When we other and discriminate we can treat those people as we like, you see. Because in our minds they are “other”, they are not like us- they are not us, they are not fully human. We study their pretty normal human behaviour and pathologise it. We write papers on these people and we create “them” and “us”. We divide and fall victim once more to the age old tactics of divide and conquer and the anti-social hierarchy.

Because of the fictional stories that were created around us under the guise of “research” and “theories” Autistic people were misrepresented (and still very much are) in film, newspaper articles, tv programs, sitcoms, books, comics, and pretty much anywhere else where people can be misrepresented. When you fail to ask or listen to the people you claim to represent then serious problems arise for that community.
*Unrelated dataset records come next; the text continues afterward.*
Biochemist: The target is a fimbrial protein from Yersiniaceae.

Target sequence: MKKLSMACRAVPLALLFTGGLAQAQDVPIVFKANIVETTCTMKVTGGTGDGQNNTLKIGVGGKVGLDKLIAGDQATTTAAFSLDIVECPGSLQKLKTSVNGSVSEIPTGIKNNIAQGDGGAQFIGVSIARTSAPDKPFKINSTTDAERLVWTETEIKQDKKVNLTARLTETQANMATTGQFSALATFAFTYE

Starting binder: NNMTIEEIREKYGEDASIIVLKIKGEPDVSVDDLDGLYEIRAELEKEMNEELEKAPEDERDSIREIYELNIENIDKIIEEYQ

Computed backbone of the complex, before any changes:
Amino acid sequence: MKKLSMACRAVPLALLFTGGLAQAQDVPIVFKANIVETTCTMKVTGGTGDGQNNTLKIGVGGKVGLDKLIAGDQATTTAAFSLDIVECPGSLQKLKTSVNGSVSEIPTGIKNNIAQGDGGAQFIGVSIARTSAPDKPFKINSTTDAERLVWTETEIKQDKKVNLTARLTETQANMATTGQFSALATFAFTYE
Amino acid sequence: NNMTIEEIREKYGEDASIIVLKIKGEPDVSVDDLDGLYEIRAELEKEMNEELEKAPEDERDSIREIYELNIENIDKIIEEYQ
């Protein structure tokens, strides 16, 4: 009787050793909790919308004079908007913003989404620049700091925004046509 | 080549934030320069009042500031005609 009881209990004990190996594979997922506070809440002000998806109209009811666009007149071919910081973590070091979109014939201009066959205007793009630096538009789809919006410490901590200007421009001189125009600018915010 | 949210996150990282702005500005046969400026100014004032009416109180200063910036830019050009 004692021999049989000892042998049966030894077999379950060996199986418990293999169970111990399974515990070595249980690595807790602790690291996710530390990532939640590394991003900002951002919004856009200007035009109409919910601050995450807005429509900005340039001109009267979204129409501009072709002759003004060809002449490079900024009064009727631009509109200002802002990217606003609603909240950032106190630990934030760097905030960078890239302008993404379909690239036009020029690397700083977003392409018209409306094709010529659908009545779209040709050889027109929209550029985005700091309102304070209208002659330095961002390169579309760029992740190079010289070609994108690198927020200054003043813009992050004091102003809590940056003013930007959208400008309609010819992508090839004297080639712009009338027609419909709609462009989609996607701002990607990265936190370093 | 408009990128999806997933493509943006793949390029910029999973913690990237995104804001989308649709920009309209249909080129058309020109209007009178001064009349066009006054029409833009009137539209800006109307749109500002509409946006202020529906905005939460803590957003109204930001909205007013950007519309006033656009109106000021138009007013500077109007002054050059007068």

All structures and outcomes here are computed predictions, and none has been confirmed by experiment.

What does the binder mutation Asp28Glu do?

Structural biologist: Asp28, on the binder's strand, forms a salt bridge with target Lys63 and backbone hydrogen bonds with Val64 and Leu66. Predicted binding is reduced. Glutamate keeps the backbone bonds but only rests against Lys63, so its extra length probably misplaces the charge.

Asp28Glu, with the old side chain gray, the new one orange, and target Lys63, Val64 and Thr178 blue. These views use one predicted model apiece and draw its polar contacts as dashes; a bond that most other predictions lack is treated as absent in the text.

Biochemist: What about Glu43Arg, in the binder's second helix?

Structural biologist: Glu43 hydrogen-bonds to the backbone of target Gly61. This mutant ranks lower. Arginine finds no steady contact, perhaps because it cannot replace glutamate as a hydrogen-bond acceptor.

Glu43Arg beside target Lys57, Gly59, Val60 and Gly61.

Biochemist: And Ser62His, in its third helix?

It has happened to many other communities and it has happened to ours because humans don’t often notice prejudice in the present although we seem to be able to demonise it in our past. 
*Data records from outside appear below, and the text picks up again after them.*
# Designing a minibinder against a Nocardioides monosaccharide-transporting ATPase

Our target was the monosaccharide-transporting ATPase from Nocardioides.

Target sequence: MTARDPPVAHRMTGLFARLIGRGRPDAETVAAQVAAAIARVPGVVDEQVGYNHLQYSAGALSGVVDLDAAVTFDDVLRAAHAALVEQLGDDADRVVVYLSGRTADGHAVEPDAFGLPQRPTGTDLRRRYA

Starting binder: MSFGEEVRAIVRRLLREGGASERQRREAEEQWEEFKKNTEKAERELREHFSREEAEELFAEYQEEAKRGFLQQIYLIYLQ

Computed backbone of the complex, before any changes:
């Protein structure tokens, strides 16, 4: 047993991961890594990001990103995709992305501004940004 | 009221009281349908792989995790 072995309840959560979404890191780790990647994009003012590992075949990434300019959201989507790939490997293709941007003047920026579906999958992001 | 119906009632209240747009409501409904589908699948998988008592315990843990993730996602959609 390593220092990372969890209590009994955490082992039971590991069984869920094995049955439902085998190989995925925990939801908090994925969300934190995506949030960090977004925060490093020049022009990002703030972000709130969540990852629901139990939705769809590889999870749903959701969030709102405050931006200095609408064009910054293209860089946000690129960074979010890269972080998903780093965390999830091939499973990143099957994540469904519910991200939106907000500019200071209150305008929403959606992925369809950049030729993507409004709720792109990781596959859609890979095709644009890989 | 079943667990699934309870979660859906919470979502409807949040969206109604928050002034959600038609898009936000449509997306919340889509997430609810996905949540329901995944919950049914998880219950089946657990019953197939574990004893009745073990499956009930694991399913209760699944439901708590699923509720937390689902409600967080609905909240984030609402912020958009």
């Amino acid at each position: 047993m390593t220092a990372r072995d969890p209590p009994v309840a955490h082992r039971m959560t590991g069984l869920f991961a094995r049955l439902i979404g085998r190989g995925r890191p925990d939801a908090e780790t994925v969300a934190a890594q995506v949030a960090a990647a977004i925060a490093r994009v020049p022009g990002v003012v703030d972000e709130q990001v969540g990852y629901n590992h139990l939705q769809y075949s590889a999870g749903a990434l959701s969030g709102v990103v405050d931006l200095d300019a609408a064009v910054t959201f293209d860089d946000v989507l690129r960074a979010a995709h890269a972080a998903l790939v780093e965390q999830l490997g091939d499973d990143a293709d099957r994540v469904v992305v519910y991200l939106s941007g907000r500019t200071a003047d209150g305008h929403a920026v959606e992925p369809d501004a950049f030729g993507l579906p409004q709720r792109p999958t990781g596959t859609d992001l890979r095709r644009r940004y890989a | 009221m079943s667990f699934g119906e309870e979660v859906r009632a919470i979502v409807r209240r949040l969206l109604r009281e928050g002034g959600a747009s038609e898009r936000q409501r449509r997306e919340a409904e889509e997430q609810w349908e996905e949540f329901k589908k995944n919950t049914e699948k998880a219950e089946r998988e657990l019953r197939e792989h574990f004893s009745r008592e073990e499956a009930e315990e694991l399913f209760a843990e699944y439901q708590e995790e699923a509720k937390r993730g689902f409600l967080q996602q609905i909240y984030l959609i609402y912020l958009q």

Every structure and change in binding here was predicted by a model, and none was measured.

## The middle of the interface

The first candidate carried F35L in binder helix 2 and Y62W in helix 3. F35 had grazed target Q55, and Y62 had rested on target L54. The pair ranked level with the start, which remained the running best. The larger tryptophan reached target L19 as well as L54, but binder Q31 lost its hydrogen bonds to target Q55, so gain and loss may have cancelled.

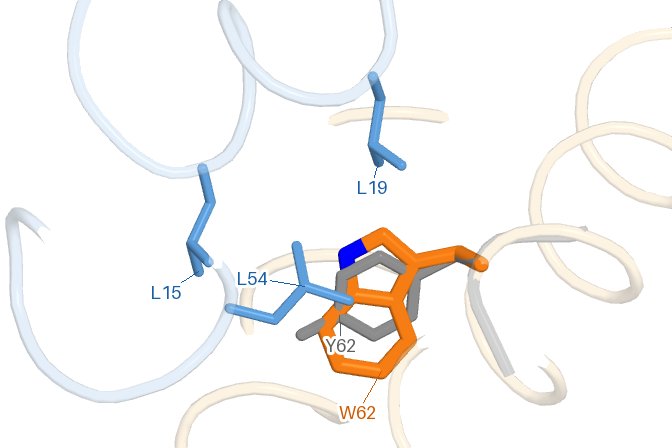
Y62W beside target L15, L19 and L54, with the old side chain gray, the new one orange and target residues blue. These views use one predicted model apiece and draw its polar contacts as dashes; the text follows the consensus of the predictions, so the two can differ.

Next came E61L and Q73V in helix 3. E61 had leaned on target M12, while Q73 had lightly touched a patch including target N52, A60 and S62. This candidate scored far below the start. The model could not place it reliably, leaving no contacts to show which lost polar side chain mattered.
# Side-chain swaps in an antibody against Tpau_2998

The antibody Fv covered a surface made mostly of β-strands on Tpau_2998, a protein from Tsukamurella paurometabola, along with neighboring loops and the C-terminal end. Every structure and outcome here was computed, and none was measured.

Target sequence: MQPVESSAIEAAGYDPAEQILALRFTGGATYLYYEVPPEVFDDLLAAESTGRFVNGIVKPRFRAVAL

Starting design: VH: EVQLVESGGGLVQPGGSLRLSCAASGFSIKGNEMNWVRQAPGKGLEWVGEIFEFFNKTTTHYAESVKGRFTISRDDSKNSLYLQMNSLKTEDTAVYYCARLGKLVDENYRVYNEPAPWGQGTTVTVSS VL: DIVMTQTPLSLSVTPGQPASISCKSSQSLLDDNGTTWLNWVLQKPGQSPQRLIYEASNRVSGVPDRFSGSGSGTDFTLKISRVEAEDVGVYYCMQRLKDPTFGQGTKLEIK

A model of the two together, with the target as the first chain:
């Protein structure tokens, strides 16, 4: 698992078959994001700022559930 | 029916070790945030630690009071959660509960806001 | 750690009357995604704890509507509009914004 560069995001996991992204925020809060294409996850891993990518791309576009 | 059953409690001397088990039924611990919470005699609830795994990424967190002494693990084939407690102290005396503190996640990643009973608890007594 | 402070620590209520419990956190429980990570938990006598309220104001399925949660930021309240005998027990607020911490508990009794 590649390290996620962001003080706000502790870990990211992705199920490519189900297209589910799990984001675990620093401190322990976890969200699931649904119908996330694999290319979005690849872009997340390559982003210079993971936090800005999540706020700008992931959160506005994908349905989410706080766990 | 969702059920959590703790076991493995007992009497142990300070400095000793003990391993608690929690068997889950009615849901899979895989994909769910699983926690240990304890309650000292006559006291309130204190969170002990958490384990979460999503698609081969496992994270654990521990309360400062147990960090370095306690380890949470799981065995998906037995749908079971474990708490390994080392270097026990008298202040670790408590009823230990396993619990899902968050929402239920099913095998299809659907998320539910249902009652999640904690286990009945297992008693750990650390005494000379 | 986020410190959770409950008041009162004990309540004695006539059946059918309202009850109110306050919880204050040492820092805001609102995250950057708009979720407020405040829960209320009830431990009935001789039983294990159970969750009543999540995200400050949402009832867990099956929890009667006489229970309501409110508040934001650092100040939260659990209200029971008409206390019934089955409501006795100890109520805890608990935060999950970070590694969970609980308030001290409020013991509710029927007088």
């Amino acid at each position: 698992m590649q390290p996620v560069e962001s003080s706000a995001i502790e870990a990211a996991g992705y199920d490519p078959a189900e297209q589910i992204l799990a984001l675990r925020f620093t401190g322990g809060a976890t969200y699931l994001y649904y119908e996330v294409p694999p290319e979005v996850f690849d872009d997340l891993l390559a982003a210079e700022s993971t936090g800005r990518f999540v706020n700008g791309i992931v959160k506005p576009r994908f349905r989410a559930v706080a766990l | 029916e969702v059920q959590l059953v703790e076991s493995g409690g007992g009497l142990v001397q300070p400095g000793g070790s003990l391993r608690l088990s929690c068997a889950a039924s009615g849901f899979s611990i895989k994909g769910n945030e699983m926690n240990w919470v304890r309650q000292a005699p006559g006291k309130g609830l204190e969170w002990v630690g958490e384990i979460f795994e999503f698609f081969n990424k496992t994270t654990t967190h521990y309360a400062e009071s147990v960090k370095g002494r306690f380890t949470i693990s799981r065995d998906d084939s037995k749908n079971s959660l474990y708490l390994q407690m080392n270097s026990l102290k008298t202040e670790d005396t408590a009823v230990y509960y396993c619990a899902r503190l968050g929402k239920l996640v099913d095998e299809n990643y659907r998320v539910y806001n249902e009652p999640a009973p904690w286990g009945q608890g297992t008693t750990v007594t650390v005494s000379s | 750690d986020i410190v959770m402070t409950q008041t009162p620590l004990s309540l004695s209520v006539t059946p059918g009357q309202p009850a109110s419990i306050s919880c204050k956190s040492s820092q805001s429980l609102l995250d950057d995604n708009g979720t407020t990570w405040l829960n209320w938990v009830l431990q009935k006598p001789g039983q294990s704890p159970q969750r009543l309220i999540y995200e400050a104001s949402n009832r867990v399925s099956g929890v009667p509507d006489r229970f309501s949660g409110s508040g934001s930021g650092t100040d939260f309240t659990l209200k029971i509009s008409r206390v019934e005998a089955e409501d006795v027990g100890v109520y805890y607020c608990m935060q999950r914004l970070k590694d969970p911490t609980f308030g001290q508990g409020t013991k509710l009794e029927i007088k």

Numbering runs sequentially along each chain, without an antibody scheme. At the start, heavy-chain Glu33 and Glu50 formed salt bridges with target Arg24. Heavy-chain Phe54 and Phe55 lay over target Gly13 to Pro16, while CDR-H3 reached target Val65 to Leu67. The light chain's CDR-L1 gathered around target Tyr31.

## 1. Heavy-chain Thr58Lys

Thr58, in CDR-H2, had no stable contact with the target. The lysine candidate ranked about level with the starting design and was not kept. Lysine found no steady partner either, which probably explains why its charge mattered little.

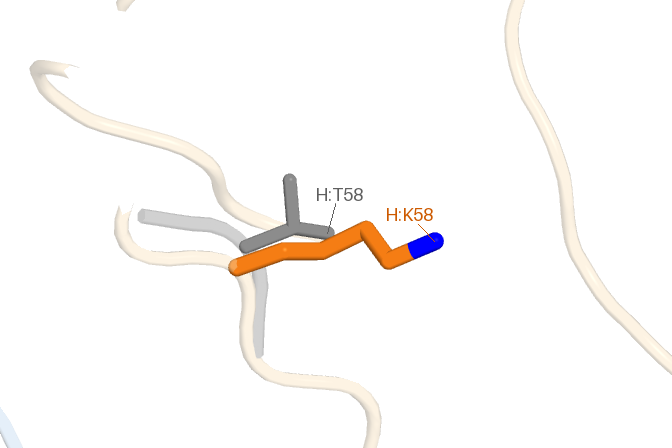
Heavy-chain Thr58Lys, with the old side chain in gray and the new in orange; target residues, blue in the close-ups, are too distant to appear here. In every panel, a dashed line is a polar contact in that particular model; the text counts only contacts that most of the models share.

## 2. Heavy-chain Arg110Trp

And so if all people see are stereotypical Autistic characters or indeed just stereotypical Autistics characteristics on tv, in books, in the papers and everywhere else but they never actually see real Autistic people portrayed as people, as real, as emotional human beings then how can they know any better? It’s a tale as old as time, or at least as old as modern societies.
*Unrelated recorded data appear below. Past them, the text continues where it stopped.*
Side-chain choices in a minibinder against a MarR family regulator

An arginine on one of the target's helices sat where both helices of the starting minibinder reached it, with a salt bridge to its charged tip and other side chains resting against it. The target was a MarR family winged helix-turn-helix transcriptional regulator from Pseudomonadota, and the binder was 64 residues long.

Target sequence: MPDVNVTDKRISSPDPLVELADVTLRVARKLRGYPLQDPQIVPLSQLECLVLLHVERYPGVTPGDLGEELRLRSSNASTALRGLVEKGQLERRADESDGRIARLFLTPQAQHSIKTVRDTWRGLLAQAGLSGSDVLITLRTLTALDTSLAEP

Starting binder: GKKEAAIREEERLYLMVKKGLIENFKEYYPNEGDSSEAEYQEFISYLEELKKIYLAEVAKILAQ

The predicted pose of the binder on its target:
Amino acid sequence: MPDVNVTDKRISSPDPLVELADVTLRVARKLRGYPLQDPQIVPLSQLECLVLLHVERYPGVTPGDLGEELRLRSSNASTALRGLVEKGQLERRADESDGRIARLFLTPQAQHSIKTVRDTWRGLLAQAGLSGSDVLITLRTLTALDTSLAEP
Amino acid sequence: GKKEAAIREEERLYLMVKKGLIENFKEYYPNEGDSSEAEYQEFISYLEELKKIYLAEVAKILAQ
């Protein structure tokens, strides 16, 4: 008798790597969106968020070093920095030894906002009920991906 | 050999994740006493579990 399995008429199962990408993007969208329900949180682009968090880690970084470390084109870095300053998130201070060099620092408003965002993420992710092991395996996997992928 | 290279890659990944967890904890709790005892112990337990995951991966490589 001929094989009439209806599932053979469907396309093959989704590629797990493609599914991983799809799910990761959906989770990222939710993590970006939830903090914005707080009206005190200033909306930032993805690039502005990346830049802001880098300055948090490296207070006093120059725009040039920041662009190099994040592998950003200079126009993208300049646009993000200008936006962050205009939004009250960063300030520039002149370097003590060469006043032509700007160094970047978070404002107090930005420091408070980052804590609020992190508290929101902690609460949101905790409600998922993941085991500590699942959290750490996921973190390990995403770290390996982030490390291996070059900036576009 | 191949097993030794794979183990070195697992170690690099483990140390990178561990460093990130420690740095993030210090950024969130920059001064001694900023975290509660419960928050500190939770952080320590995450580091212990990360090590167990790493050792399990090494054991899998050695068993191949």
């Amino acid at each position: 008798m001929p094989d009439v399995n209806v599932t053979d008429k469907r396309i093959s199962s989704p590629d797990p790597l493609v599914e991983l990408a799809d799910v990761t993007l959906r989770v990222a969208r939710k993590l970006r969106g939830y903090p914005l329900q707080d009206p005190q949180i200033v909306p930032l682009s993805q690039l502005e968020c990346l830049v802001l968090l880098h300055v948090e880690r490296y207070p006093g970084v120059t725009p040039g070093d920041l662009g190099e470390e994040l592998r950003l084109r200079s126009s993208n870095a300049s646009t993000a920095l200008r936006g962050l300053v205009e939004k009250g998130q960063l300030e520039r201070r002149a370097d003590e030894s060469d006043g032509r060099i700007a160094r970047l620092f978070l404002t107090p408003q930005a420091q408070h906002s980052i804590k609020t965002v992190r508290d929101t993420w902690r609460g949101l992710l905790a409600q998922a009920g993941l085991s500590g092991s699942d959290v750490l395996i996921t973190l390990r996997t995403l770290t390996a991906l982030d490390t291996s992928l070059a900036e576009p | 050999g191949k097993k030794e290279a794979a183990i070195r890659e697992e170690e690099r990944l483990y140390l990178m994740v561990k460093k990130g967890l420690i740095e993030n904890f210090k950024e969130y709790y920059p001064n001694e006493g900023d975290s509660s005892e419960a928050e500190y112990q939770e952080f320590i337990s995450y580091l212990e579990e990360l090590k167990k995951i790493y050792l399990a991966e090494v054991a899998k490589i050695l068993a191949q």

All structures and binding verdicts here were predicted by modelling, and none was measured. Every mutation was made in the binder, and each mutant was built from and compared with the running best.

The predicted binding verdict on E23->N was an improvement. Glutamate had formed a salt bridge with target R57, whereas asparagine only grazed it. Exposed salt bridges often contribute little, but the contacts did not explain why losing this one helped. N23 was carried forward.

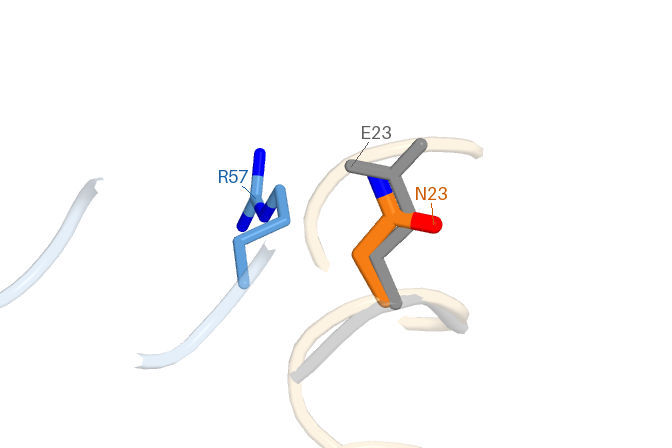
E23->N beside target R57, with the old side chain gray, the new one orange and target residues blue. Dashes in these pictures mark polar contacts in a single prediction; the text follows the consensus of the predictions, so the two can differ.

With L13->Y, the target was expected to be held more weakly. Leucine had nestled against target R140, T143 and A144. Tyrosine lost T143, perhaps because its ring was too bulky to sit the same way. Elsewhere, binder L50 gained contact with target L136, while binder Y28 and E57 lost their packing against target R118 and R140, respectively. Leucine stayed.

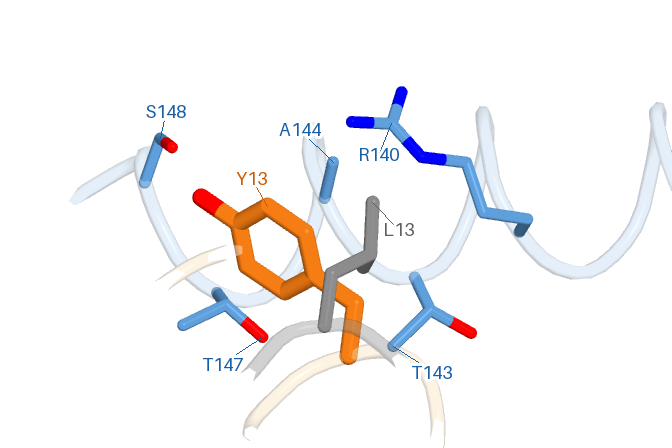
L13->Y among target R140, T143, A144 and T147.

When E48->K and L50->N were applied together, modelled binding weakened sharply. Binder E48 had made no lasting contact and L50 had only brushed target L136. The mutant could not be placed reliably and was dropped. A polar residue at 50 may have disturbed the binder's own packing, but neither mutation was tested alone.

And the misrepresentation of Autistics runs even deeper. If our culture tells us that people who don’t make eye contact aren’t to be trusted or the person with a limp handshake isn’t genuine or the person who doesn’t do chit chat isn’t interested in you- then what are people to do? 

Discrimination is part of our culture. It is what our societies have been built on. This illusion that some of us exist correctly and some of us are disordered or have a medical condition literally just because we are more sensitive is what causes us to meet each other with judgement rather than with empathy. 

And this fairytale we’ve been sold is not just about Autistics but the wider disabled community too. There’s a rumour that disabled kids need to learn to how interact with their peers but how can children interact with prejudice? How can kids deal with that when the adults pretend it doesn’t exist? A double blow. A double prejudice. A double barrier to connection.

It’s time to get real people. It’s time to see prejudice where it exists whether it’s on our screens or printed on paper, in our handshakes, in our sideways glances or in that thought about a neighbour or ourselves. It’s time to catch these thoughts before we act on them.

Anything that places one group of people below another is discrimination. It can look ‘friendly”, it can look “helpful”, it can seem like it’s nothing to get excited about- when you’re not the one at the receiving end of it. 

If we exclude or celebrate including those who we once excluded – we are prejudiced.

If we make someone else’s discrimination about us- we are prejudiced.

If we feel sorry for someone because we think our way of existing is better – we are prejudiced. 

So let’s get real, call it out where we see it, centre rights in all discussions and initiatives and meet each other with empathy rather than believing the stories we’ve been told. 

We can write our own tales.

We are the authors of our own destinies.